Nada também como a posteridade para corrigir reputações. Nelson Rodrigues passara a vida carregando a fama de tarado, pela obsessão em extrair os podres nas pessoas que se diziam "de bem", e de reacionário, por seu anticomunismo, comum entre intelectuais na Guerra Fria. Os dois lados só concordavam numa coisa: seus inimigos, contra a vontade, desconfiavam de que Nelson era um gênio do teatro; já seus admiradores tinham certeza disso, e não apenas no teatro —também no romance, no conto e na crônica.

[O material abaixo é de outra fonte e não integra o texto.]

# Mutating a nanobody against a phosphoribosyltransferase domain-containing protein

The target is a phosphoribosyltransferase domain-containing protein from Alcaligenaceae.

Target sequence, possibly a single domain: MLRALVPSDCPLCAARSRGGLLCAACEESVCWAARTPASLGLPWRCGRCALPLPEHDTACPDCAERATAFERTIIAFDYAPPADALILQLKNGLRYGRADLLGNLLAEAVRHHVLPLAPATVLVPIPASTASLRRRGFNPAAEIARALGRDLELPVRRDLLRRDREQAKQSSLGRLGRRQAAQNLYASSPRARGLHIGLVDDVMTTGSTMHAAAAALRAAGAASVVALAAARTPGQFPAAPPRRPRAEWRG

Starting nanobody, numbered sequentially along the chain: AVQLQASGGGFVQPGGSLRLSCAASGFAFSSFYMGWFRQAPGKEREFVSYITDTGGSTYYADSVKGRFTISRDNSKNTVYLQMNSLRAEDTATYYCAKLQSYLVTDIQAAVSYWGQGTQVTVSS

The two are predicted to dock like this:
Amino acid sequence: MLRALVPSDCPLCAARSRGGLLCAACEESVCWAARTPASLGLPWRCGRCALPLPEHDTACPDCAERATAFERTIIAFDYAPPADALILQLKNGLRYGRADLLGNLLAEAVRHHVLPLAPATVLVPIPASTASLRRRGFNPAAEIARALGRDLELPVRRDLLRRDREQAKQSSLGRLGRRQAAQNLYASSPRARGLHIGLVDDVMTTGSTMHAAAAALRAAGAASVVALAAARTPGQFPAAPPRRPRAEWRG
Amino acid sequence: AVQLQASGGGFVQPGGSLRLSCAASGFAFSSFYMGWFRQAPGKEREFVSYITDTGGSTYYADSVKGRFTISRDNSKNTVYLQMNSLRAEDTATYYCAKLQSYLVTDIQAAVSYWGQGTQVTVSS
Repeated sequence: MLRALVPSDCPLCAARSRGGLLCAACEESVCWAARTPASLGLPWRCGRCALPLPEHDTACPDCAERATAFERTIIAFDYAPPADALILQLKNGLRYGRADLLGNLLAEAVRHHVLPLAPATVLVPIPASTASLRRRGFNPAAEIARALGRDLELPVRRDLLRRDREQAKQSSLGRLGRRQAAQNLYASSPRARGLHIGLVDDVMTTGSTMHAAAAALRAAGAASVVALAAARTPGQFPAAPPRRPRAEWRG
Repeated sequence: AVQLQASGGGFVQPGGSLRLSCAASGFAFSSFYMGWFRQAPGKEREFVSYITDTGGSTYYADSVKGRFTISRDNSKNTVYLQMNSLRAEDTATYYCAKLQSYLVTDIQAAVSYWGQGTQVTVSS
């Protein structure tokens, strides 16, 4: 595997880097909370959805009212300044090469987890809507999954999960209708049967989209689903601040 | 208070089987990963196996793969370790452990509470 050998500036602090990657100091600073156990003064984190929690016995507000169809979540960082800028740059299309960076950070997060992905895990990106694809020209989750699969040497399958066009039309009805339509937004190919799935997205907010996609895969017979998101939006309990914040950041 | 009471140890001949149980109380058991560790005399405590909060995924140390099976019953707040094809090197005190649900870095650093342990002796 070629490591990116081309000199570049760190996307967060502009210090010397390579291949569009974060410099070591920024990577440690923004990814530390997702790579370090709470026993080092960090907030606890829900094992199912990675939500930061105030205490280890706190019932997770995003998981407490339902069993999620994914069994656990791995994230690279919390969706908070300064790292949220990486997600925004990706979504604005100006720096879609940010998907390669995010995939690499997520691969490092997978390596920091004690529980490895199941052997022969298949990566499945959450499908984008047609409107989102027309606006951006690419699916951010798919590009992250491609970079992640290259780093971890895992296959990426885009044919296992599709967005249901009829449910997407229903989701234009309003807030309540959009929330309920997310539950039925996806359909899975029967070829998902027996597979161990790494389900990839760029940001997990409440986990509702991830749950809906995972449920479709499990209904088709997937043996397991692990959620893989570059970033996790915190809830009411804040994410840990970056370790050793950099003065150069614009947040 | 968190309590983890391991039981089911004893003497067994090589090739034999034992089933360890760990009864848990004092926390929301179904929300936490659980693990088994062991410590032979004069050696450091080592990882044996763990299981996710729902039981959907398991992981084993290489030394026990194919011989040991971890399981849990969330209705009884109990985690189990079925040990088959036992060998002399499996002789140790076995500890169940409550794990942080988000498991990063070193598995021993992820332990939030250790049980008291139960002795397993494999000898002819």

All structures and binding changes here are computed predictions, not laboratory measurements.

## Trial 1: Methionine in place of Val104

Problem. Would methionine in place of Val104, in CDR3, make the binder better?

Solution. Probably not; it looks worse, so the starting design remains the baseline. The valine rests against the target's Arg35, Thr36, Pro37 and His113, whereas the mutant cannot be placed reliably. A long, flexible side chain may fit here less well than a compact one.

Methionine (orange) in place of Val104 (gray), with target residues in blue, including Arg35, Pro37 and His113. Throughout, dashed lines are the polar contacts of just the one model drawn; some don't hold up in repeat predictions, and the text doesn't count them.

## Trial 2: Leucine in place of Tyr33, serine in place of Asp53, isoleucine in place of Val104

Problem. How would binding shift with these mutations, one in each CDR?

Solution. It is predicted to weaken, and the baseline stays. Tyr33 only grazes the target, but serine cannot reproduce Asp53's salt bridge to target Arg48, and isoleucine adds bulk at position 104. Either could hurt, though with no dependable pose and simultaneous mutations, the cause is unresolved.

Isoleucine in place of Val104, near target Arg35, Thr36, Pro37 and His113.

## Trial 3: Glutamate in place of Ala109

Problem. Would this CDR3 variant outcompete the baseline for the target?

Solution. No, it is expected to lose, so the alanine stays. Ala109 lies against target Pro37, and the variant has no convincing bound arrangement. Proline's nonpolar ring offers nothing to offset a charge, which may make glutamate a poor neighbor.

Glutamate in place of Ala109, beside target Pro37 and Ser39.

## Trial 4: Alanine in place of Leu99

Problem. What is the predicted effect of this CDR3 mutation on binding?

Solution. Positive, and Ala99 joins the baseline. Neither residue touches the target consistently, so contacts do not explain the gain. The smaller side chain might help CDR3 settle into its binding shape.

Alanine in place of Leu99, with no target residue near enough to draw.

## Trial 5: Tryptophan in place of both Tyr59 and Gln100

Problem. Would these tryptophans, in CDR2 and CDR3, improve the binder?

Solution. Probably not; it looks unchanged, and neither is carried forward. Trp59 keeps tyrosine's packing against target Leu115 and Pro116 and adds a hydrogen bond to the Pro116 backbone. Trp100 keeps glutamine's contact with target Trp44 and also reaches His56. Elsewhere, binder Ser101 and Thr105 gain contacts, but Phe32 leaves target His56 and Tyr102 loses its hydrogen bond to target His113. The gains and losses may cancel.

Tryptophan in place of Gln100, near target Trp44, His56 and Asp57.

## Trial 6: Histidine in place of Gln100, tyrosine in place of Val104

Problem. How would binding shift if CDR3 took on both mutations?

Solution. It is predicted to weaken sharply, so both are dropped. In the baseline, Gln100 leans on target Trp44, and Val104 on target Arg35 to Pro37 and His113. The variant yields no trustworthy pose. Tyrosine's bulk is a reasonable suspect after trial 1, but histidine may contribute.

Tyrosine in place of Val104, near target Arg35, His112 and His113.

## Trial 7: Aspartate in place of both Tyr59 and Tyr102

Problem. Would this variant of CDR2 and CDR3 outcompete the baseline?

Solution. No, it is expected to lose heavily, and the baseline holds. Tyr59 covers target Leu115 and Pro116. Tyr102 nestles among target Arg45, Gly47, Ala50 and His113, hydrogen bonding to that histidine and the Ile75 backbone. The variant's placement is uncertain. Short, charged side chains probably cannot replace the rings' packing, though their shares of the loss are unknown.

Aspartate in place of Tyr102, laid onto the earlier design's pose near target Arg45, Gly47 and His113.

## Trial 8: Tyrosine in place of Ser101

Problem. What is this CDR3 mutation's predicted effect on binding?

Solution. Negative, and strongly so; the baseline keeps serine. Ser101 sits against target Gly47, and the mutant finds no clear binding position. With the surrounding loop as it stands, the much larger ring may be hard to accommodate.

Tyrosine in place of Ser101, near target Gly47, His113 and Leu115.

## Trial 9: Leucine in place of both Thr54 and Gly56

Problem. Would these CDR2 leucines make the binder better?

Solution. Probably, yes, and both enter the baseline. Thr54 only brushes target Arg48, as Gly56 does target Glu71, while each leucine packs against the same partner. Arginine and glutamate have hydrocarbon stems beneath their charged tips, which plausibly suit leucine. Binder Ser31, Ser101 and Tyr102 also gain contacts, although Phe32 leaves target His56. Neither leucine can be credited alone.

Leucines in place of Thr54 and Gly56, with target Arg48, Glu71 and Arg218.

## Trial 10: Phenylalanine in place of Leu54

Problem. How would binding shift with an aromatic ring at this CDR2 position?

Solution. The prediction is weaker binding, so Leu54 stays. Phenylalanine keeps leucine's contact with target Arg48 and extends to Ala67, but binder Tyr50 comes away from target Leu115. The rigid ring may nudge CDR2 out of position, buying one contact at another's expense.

A posteridade deu ganho de causa a estes últimos. Para isso contribuiu a publicação, logo após a biografia, da obra de Nelson fora do teatro. Saiu em 12 volumes numerados, pela Companhia das Letras, organizados de forma a torná-la compreensível. Em pouco tempo, a reputação de Nelson como um arguto pensador brasileiro estava estabelecida. Suas frases e expressões, repetidas por todos, nos ajudavam a entender o país.
A do "complexo de vira-lata" ficou famosa. Outra, a de que "em Brasília, todos são inocentes e todos são cúmplices". E uma terceira, de 1970, quando o Brasil se gabava de ser o maior país católico do mundo: "Ainda seremos o maior país ex-católico do mundo".
Se ainda não somos, estamos chegando lá.